Thursday, October 23, 2008

On picking a Manhattan neighborhood to live in know you're moving to NYC but have no idea which neighborhood to live in. Common tale. My friend D is strongly considering moving here from Dublin and asked me for advice on where to live. Where to even begin? What follows is my personal, non-expert takes on the nabes starting from the north and moving south:

A loose representation
of major NYC nabes.

Morningside Heights
110th St to 125th St, West Side
Examples of landmarks within:
Cathedral of St. John the Divine, Grant's Tomb, The Cloisters
Examples of mini-nabes within: Washington Heights
I'm not going to pretend like I know a ton about anything north of 125th St. I have a friend couple that lives up here on 118th st in a generously-sized 2 BR with a child. This area seems to be a mix of Columbia students and young families who needed more room than they could afford further south. As such, the nightlife is pretty thin. There are tons of festivals and street fairs, especially ones aimed towards children. There are lots of parks and communal gardens.
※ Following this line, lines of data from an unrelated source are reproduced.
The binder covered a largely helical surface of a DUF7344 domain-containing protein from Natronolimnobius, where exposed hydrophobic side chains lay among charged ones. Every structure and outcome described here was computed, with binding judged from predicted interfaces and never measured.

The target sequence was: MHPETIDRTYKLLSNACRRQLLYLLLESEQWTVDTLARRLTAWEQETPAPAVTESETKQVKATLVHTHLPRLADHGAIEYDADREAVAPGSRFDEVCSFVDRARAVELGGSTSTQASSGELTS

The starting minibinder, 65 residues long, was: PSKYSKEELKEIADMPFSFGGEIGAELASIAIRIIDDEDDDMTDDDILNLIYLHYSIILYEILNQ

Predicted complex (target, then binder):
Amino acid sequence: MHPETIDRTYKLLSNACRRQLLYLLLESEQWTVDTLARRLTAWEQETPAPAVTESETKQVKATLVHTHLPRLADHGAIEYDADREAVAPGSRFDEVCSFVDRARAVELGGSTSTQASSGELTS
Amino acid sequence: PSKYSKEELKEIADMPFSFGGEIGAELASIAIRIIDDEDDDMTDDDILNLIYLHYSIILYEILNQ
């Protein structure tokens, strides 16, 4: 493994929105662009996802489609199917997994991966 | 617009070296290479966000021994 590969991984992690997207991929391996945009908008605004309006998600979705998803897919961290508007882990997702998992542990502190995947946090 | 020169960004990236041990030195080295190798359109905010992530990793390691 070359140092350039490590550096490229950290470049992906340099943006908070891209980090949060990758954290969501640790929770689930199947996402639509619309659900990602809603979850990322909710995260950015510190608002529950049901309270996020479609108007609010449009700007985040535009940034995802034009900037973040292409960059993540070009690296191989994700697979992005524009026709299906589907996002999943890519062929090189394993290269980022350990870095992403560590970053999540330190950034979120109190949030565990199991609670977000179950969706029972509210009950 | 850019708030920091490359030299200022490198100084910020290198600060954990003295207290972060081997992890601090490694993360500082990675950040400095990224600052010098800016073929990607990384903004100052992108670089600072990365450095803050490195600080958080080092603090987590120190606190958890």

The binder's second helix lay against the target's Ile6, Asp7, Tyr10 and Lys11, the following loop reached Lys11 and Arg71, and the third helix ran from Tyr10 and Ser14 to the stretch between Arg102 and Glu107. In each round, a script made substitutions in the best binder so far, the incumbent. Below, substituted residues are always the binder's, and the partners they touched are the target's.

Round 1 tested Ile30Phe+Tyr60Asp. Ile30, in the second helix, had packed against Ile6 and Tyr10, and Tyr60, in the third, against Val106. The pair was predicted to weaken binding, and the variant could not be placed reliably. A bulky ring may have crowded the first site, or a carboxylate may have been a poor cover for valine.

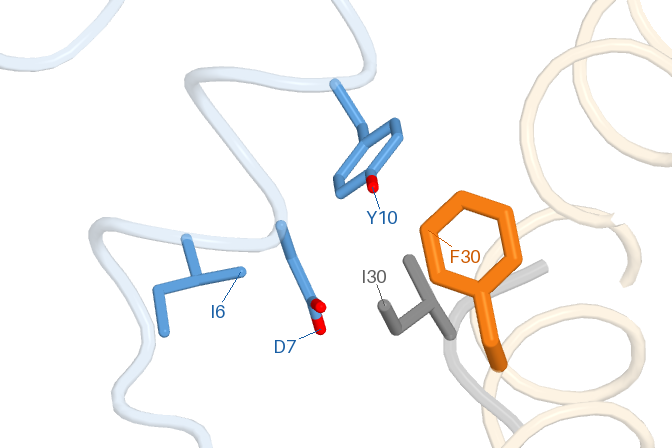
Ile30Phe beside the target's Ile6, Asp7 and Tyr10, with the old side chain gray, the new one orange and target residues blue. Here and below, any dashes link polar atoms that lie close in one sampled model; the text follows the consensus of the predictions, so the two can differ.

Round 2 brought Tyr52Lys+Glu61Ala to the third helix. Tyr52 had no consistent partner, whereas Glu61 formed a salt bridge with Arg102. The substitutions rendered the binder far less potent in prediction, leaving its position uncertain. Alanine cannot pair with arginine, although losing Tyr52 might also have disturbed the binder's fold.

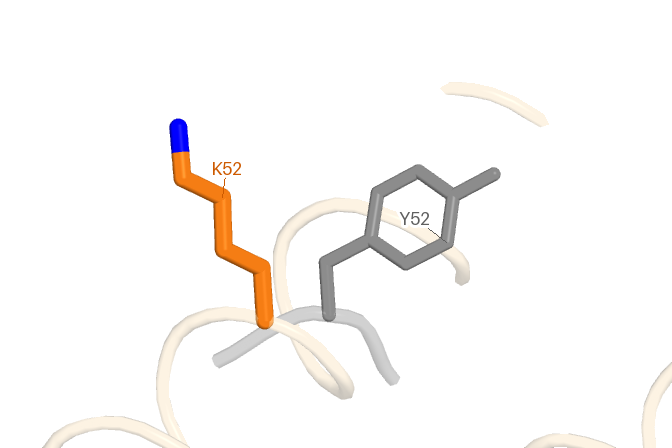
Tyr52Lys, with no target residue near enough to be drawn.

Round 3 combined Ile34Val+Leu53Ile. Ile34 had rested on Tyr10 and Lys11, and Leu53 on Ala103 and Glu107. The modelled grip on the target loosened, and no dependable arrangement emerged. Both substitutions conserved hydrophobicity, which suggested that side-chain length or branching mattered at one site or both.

The rent up here tends to be cheaper than downtown but that's because it takes a good 30 minutes to get to midtown. One cool thing: the A line runs express from 125th straight to Columbus Circle. If you live and work on the west side that can be a life-saver.

Washington Heights is the area around the George Washington Bridge. This area contains the highest point in Manhattan, which is where George Washington and his troops camped out during the American Revolutionary War. The area is still gentrifying today. Which is a nice way of saying it's kind of a tough place. As a young single woman I would not want to live up there alone.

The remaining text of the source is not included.